WHAT TO DO: Within the listing below, the lines containing "SLDVNPYSEELIATLAIAAKRGIELDELAGGDPEQARRIRAALDVLVKRIKSPKIRALFERMRDR" are to be counted. Give the number only.
• • • • • • •
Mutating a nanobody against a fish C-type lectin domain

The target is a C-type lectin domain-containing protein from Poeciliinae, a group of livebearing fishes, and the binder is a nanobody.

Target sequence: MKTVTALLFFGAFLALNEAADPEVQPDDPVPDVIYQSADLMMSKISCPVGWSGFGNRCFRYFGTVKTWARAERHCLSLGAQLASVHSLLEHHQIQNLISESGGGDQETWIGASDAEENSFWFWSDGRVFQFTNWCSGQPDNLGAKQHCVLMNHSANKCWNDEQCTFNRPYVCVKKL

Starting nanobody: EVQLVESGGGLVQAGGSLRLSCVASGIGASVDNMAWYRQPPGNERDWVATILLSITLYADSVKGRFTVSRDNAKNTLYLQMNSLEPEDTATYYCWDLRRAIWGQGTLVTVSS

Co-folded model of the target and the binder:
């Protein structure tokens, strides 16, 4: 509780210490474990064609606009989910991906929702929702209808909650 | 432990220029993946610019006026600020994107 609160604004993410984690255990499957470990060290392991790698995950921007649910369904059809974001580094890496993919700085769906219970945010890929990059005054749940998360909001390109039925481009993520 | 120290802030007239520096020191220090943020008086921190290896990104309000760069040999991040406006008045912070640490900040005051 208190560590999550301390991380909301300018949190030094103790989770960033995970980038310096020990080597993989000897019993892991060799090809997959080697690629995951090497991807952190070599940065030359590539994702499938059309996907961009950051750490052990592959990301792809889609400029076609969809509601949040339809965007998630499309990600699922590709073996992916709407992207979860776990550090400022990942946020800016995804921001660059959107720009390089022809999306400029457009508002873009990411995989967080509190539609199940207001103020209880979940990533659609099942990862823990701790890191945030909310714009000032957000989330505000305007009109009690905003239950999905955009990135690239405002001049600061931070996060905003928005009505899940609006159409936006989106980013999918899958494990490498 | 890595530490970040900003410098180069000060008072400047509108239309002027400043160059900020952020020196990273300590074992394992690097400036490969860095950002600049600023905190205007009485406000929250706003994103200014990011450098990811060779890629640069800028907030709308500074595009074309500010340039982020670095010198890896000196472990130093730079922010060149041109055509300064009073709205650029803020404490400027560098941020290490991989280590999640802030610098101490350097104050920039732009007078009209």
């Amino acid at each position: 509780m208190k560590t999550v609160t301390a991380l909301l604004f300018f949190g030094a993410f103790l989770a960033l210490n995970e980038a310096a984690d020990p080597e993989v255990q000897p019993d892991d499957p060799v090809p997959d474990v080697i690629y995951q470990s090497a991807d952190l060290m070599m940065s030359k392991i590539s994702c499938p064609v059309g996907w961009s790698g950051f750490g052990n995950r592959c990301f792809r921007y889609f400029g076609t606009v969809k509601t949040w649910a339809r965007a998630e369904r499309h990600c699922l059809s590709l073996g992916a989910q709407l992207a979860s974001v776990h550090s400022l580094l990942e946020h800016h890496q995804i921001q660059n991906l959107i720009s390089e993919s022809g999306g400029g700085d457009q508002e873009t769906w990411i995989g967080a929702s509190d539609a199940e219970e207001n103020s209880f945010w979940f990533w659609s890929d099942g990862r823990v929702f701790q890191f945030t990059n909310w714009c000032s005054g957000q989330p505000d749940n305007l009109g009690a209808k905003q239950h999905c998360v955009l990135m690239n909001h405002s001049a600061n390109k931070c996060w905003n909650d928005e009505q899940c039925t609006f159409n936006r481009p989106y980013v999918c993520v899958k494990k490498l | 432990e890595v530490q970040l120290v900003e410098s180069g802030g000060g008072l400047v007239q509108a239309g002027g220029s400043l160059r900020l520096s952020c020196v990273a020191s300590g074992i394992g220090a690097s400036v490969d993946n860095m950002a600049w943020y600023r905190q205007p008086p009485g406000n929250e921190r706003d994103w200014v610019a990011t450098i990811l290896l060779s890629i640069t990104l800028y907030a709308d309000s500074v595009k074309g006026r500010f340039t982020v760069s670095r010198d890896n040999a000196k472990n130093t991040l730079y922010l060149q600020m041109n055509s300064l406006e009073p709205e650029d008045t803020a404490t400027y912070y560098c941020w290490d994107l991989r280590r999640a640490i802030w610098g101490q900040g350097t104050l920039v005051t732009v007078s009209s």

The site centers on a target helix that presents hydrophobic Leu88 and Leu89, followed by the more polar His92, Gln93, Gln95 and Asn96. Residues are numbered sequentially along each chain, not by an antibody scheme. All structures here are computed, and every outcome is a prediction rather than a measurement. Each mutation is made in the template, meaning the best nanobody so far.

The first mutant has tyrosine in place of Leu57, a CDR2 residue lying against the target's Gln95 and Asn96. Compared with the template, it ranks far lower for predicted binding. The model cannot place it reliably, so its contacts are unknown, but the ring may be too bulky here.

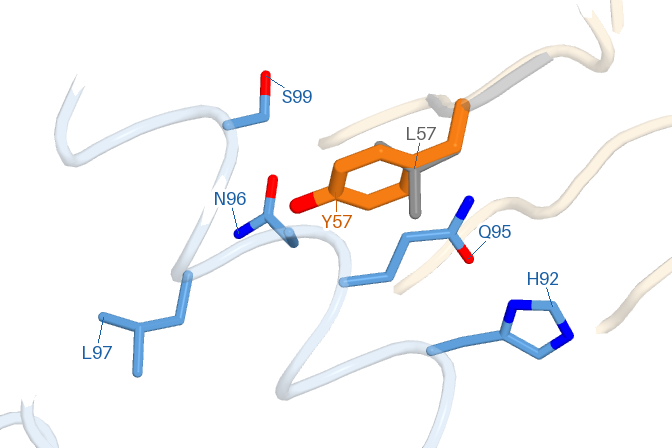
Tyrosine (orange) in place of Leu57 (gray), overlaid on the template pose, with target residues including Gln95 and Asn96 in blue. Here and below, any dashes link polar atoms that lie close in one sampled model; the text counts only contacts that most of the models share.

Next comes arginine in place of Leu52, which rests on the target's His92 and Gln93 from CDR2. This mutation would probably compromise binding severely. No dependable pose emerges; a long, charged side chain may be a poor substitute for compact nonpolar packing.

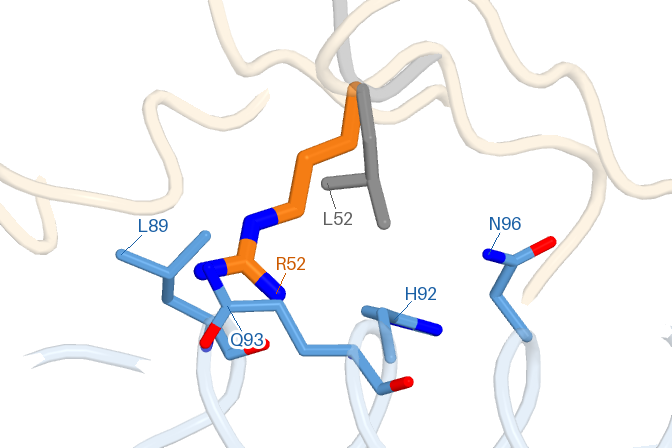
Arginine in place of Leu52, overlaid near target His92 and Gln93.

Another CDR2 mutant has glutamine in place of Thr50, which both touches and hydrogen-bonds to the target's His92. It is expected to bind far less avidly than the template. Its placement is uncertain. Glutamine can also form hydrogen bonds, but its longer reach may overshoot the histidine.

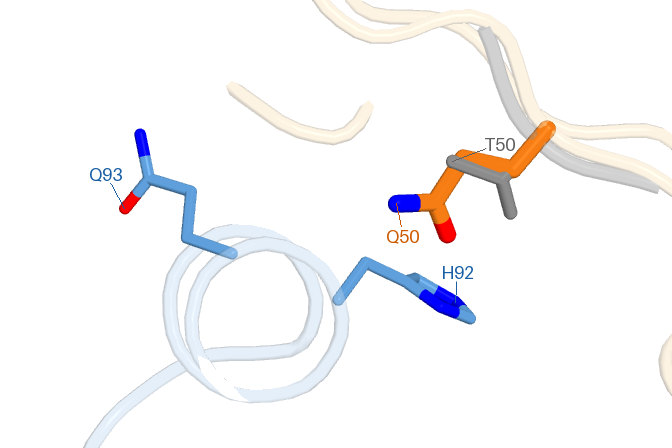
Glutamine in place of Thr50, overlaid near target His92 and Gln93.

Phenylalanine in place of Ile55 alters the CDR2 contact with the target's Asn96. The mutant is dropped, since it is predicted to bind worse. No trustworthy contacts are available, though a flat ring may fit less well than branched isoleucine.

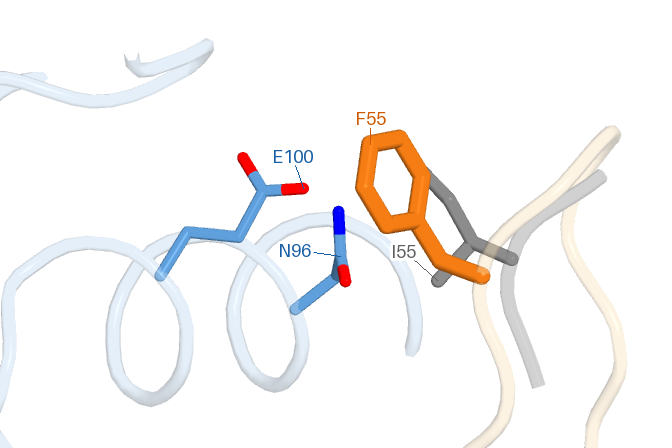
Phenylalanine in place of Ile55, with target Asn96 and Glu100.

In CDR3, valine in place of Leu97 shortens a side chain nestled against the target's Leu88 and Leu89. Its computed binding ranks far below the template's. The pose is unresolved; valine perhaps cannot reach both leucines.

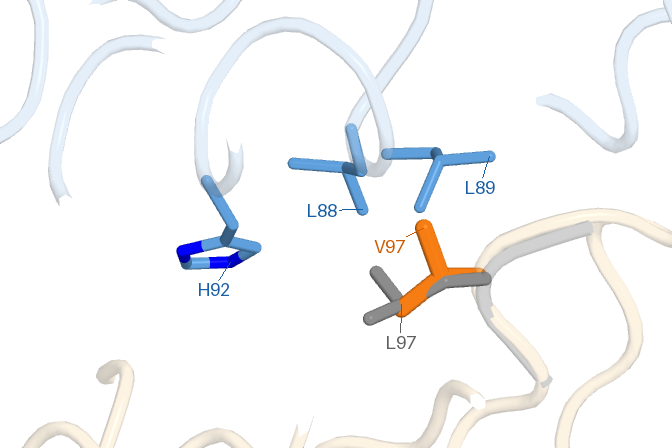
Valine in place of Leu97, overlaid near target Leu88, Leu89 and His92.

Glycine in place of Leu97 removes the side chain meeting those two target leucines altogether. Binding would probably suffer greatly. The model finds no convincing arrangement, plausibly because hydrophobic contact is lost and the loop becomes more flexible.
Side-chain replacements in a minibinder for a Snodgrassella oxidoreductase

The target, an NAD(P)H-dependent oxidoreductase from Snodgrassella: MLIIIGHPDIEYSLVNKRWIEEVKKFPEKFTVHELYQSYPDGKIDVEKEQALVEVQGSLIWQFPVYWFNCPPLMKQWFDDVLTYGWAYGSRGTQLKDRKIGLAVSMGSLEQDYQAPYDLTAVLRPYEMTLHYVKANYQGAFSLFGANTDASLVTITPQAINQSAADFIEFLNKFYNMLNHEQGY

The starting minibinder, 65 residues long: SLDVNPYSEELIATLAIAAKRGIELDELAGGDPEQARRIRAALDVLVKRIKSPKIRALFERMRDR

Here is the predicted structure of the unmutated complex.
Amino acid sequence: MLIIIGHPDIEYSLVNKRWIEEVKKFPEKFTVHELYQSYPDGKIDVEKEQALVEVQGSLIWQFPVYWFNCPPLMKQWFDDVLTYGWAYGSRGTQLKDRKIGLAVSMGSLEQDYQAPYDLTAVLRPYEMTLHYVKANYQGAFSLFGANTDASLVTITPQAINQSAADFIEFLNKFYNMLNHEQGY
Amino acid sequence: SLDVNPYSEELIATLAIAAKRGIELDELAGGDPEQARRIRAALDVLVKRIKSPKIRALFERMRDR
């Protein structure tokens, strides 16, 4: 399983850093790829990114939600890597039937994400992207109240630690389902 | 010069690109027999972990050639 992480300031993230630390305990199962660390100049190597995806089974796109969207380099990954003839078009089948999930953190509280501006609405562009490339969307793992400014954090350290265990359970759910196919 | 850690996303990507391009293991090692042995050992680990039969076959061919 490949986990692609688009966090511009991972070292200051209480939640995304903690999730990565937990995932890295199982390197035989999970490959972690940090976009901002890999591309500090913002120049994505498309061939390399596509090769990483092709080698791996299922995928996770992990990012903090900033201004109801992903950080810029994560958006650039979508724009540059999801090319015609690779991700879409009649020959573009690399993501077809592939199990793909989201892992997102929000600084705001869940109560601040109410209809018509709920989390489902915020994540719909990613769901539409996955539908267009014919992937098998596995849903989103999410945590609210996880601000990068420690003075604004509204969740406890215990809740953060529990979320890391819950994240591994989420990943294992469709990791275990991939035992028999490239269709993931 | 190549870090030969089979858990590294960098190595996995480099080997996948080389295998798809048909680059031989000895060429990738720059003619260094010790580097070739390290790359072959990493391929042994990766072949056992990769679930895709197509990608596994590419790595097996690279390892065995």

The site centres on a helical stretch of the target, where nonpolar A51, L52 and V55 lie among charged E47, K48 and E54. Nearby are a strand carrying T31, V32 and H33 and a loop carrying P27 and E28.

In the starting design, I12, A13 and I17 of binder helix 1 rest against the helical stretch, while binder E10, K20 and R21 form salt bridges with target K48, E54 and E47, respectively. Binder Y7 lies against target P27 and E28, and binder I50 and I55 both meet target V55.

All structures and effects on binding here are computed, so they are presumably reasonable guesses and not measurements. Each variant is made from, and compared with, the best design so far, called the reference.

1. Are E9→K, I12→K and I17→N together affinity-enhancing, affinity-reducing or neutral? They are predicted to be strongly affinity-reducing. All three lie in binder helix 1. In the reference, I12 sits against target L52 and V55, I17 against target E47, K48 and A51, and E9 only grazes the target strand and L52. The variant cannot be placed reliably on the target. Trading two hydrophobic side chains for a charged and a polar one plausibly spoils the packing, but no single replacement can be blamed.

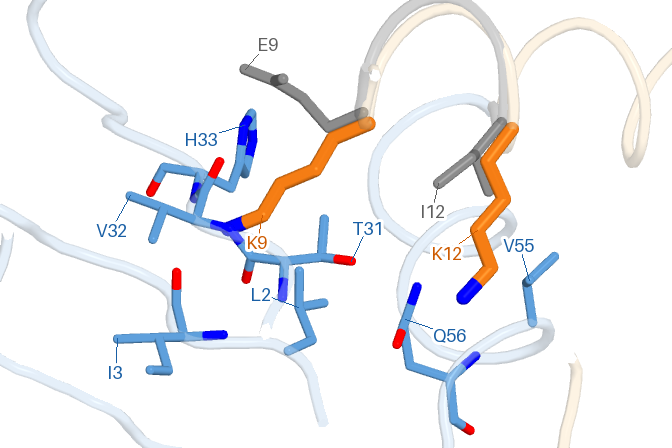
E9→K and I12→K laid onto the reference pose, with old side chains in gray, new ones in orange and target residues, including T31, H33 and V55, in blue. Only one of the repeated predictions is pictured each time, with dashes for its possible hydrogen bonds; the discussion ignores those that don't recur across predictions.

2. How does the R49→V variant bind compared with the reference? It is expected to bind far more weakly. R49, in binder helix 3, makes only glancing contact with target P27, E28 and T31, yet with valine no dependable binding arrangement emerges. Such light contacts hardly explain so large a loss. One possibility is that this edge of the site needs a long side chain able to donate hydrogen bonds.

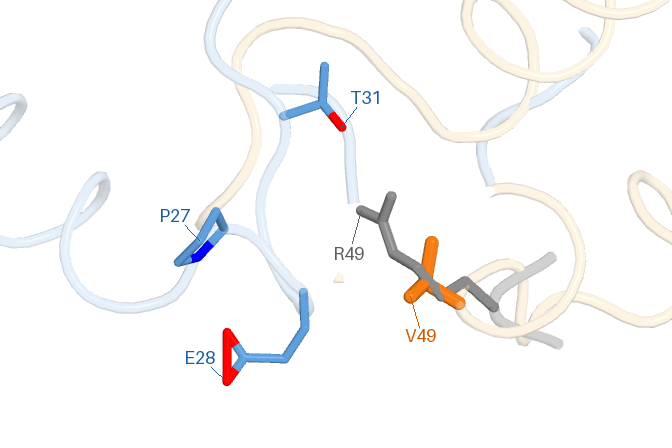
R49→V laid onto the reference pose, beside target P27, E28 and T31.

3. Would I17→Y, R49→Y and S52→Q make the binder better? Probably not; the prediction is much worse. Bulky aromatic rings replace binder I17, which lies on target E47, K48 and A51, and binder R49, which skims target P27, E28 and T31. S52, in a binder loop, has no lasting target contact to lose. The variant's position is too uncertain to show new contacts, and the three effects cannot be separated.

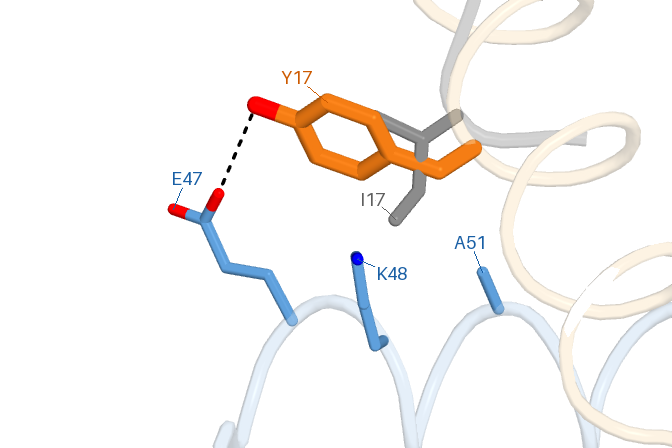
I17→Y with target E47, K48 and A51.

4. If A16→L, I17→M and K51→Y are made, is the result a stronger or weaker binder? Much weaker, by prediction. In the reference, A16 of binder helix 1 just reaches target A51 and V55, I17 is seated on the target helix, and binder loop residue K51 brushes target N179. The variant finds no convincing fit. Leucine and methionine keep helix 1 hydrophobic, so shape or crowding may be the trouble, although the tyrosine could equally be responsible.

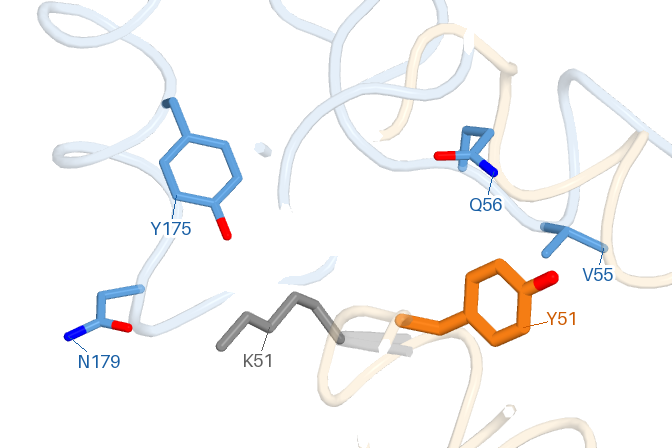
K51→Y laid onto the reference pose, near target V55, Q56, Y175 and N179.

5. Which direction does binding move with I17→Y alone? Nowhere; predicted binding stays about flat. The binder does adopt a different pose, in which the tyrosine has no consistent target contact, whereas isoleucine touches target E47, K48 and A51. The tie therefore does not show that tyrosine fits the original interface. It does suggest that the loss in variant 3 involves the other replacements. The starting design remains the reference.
• • • • • • •
RESPONSE AREA: 2